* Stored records
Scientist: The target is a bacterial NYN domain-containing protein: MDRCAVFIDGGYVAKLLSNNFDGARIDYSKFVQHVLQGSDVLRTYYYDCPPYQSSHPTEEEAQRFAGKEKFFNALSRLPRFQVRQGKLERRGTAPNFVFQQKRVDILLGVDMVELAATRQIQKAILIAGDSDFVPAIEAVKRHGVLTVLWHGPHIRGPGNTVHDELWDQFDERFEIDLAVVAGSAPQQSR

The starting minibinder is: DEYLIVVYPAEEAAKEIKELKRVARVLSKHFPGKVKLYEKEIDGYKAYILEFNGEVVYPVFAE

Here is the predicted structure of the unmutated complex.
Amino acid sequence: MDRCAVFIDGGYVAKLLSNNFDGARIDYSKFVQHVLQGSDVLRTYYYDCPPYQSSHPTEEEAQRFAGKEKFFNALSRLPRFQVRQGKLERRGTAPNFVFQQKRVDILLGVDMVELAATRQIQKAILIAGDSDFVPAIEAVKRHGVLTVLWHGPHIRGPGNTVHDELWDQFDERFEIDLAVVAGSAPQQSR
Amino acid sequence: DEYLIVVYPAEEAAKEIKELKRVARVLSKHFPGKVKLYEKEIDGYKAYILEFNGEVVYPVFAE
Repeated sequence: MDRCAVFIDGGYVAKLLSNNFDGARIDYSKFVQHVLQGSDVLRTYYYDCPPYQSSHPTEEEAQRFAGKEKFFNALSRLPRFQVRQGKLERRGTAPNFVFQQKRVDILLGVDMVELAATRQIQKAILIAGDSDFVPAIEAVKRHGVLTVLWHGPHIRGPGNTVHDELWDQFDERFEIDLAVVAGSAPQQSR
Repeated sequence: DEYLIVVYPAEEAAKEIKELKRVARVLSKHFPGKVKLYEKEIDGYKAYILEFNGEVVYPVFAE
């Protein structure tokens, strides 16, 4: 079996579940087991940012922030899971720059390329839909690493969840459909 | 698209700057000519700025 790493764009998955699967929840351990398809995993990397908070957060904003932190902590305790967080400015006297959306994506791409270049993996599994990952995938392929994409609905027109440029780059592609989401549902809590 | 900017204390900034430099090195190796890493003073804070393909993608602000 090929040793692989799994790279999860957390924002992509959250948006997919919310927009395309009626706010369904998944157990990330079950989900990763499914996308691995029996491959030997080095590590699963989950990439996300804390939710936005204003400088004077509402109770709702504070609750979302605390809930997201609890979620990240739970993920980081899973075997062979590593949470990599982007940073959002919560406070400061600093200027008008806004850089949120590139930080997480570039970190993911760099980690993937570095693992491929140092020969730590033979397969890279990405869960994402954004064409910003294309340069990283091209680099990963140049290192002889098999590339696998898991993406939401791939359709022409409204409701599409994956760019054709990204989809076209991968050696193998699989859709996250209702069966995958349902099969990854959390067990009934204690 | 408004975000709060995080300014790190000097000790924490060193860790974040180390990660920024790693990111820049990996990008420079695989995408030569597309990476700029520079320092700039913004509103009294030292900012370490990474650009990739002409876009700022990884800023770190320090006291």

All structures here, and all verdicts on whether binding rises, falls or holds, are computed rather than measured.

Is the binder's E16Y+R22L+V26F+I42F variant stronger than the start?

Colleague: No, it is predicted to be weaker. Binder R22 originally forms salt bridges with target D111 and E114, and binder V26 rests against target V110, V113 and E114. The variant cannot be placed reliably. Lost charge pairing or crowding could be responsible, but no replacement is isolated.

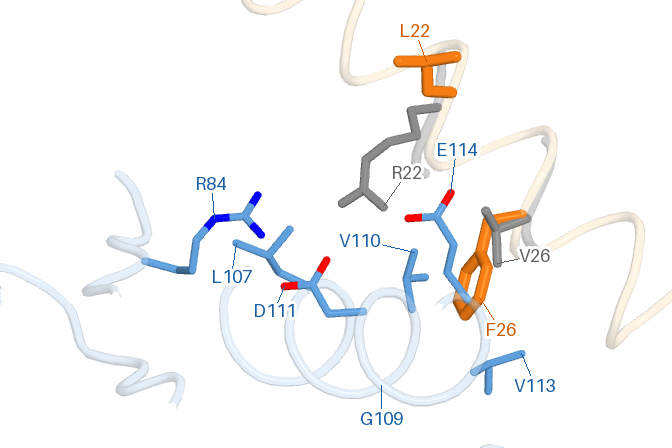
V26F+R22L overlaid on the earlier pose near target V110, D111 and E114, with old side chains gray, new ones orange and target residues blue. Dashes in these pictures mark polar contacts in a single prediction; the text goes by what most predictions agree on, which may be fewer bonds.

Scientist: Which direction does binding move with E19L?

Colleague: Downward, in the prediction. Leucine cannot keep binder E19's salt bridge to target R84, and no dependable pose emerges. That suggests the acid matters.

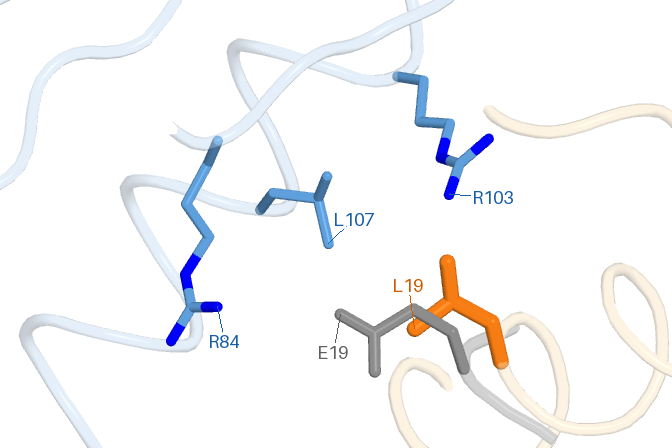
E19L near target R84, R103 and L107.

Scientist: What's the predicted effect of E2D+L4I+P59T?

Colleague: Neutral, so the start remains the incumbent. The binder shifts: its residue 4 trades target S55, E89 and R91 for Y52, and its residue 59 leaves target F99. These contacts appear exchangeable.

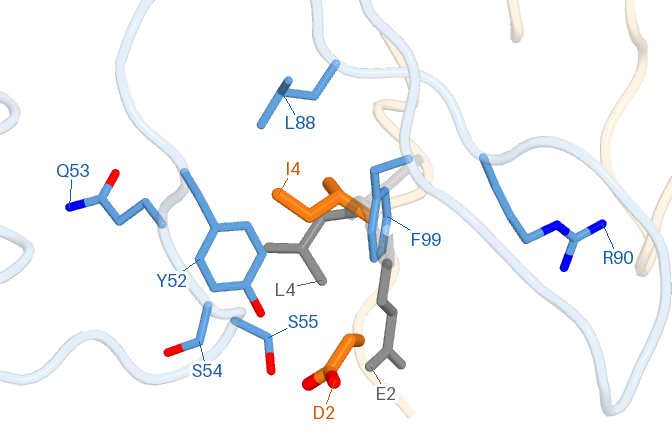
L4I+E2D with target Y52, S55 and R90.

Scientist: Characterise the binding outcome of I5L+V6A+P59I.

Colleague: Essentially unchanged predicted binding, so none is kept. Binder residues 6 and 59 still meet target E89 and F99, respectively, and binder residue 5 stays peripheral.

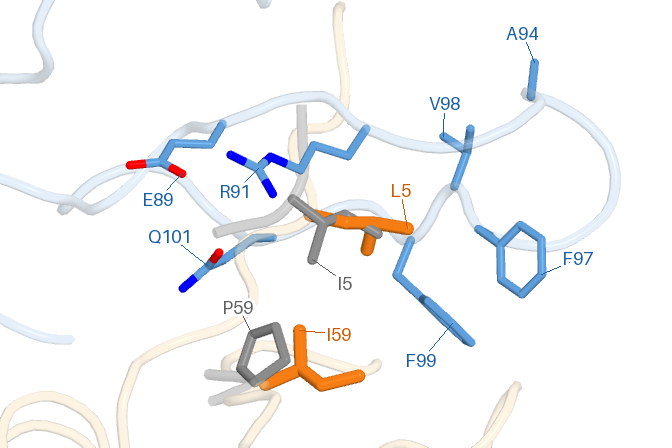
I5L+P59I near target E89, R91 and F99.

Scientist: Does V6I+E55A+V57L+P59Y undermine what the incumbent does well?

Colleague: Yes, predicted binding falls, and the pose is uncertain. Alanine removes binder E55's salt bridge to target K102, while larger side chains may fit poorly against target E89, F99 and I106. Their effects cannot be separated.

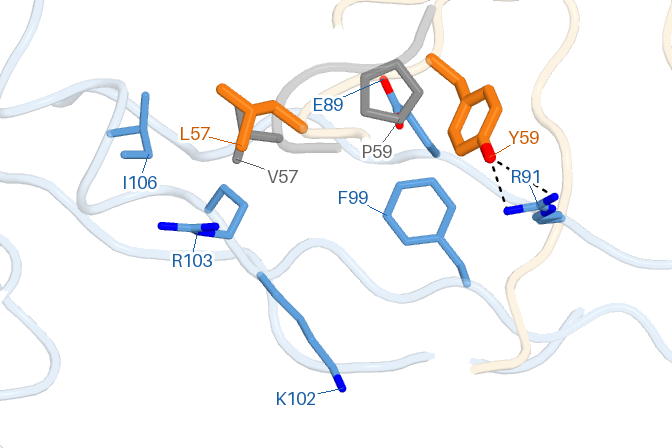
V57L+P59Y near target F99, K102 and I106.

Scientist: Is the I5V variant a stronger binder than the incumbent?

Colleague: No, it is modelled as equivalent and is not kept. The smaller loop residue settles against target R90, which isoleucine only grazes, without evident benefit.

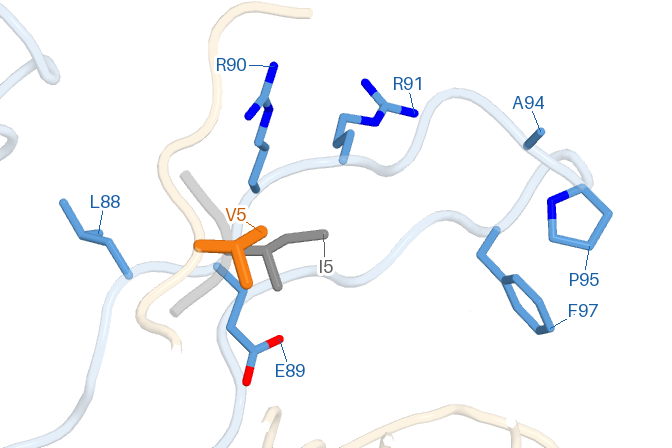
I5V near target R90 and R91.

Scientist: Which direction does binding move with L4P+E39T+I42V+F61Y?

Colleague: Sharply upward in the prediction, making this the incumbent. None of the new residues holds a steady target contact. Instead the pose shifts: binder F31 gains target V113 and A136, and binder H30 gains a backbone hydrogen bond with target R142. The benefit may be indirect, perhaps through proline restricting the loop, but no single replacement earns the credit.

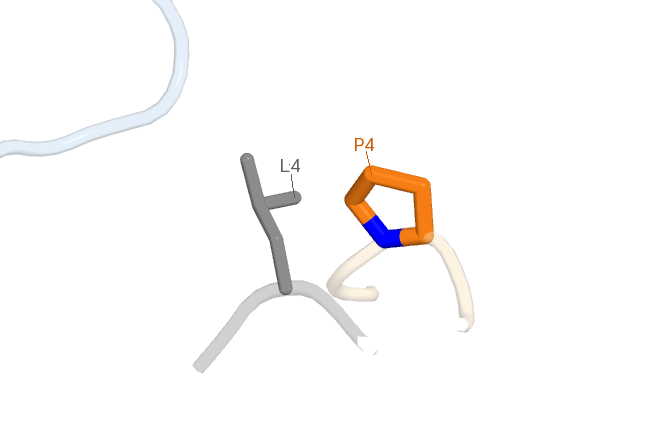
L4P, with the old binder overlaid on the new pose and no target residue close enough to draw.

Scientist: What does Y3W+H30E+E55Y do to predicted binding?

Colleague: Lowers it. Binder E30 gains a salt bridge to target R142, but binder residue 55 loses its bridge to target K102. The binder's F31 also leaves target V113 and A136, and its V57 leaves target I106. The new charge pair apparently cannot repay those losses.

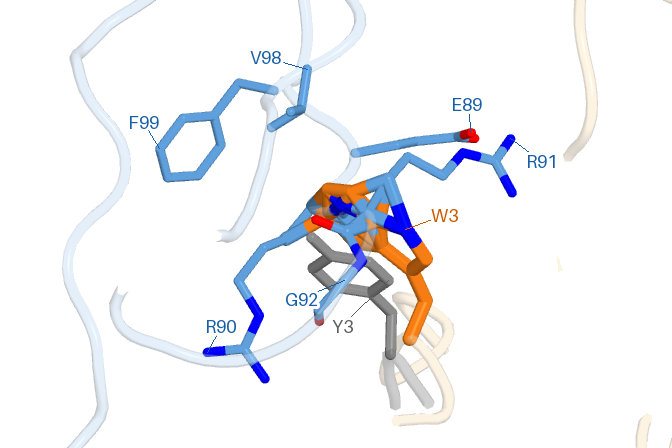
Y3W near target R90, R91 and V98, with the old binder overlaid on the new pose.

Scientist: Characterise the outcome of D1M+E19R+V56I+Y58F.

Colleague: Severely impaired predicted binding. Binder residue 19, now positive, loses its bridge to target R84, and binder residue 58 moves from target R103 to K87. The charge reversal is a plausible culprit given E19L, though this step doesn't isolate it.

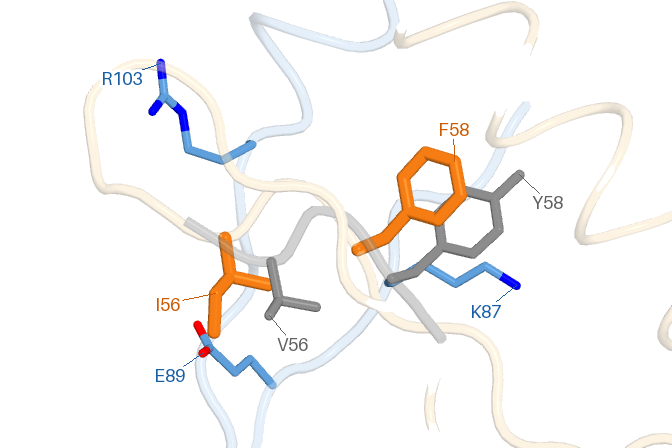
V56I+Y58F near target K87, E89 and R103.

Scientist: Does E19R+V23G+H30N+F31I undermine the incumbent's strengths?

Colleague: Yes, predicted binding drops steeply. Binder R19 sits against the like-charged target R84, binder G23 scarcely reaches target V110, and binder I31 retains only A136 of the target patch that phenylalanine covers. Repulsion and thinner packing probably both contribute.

* Task to carry out
Transcribe exactly, and only, the lines from the one containing "Colleague: Lowers it." through the last line of the records above, both included; leave out the pictures.

* Your solution
Colleague: Lowers it. Binder E30 gains a salt bridge to target R142, but binder residue 55 loses its bridge to target K102. The binder's F31 also leaves target V113 and A136, and its V57 leaves target I106. The new charge pair apparently cannot repay those losses.

Y3W near target R90, R91 and V98, with the old binder overlaid on the new pose.

Scientist: Characterise the outcome of D1M+E19R+V56I+Y58F.

Colleague: Severely impaired predicted binding. Binder residue 19, now positive, loses its bridge to target R84, and binder residue 58 moves from target R103 to K87. The charge reversal is a plausible culprit given E19L, though this step doesn't isolate it.

V56I+Y58F near target K87, E89 and R103.

Scientist: Does E19R+V23G+H30N+F31I undermine the incumbent's strengths?

Colleague: Yes, predicted binding drops steeply. Binder R19 sits against the like-charged target R84, binder G23 scarcely reaches target V110, and binder I31 retains only A136 of the target patch that phenylalanine covers. Repulsion and thinner packing probably both contribute.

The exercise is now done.